Records contained in a dataset
⁂

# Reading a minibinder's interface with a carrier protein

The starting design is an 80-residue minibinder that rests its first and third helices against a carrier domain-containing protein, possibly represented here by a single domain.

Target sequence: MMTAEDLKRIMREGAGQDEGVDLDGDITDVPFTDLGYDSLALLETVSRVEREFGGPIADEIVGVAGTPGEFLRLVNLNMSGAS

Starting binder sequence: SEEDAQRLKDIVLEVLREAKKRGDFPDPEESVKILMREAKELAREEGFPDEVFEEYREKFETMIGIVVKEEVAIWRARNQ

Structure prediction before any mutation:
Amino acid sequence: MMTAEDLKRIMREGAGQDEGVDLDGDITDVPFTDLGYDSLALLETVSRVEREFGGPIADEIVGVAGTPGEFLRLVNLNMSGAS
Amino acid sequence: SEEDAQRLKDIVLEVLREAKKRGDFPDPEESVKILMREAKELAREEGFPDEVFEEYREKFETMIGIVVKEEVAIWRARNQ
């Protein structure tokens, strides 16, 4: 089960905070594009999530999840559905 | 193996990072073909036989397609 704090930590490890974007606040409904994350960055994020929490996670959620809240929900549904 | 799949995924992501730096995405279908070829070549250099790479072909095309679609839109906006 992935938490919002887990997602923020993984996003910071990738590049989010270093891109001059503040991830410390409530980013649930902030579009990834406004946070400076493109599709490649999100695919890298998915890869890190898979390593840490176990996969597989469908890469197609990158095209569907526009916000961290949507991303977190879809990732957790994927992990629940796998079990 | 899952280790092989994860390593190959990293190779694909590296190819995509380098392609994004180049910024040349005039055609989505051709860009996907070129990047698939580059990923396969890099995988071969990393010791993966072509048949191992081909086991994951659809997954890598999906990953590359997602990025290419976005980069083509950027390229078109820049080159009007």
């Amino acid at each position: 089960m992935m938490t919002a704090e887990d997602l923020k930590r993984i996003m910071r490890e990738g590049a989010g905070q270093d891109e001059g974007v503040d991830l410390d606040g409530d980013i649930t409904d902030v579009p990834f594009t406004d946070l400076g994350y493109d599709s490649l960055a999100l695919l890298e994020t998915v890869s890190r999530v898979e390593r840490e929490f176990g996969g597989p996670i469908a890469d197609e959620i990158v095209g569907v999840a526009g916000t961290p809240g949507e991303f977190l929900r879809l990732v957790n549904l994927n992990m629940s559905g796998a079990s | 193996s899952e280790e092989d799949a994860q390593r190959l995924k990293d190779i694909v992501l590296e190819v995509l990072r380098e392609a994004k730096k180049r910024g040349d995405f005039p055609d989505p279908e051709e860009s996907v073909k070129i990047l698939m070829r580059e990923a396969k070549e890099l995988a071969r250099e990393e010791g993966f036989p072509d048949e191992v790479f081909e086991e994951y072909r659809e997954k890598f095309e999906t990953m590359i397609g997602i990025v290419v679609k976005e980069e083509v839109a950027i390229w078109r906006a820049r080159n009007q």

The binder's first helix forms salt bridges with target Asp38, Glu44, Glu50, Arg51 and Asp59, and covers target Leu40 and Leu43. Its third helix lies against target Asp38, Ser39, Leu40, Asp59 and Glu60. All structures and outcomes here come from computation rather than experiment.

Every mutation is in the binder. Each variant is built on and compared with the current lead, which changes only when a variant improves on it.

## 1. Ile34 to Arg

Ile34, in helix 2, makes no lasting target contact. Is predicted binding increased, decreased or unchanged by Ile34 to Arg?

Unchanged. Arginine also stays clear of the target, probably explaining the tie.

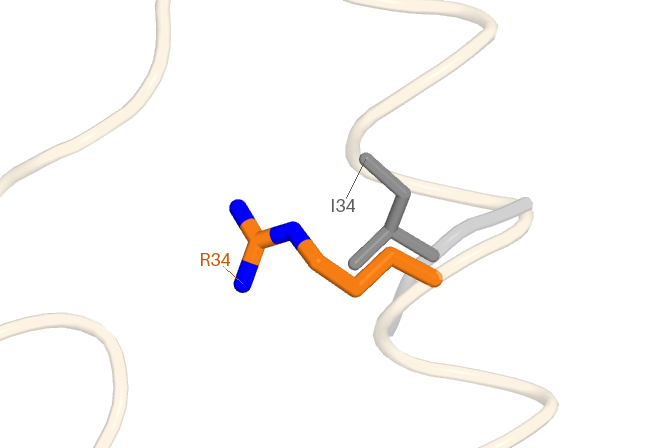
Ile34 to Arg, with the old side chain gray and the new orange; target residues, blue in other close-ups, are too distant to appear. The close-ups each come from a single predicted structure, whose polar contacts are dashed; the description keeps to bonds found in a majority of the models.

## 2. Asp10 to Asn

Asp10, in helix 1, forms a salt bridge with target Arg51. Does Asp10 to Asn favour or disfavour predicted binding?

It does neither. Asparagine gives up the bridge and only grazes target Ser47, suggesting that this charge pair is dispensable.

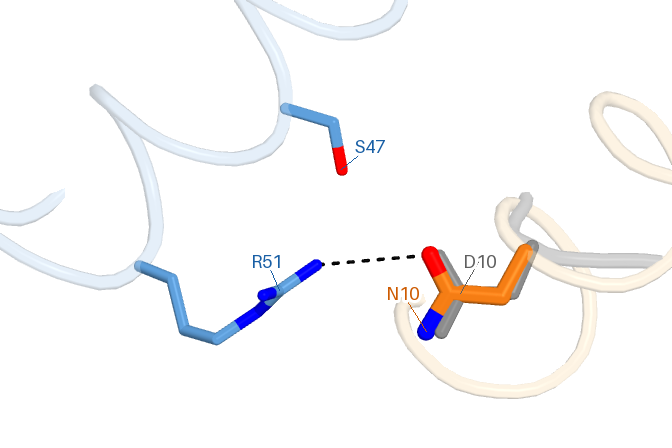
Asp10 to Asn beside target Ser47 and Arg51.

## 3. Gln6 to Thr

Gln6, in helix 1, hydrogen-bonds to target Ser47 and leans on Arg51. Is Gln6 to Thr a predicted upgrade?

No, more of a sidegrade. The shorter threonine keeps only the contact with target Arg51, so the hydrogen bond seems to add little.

⁂

## REQUIREMENT
Copy out exactly the lines running from the line with "Asp10 to Asn beside target Ser47 and Arg51." to the end of the records, inclusive.

## ANSWER BOX
Asp10 to Asn beside target Ser47 and Arg51.

## 3. Gln6 to Thr

Gln6, in helix 1, hydrogen-bonds to target Ser47 and leans on Arg51. Is Gln6 to Thr a predicted upgrade?

No, more of a sidegrade. The shorter threonine keeps only the contact with target Arg51, so the hydrogen bond seems to add little.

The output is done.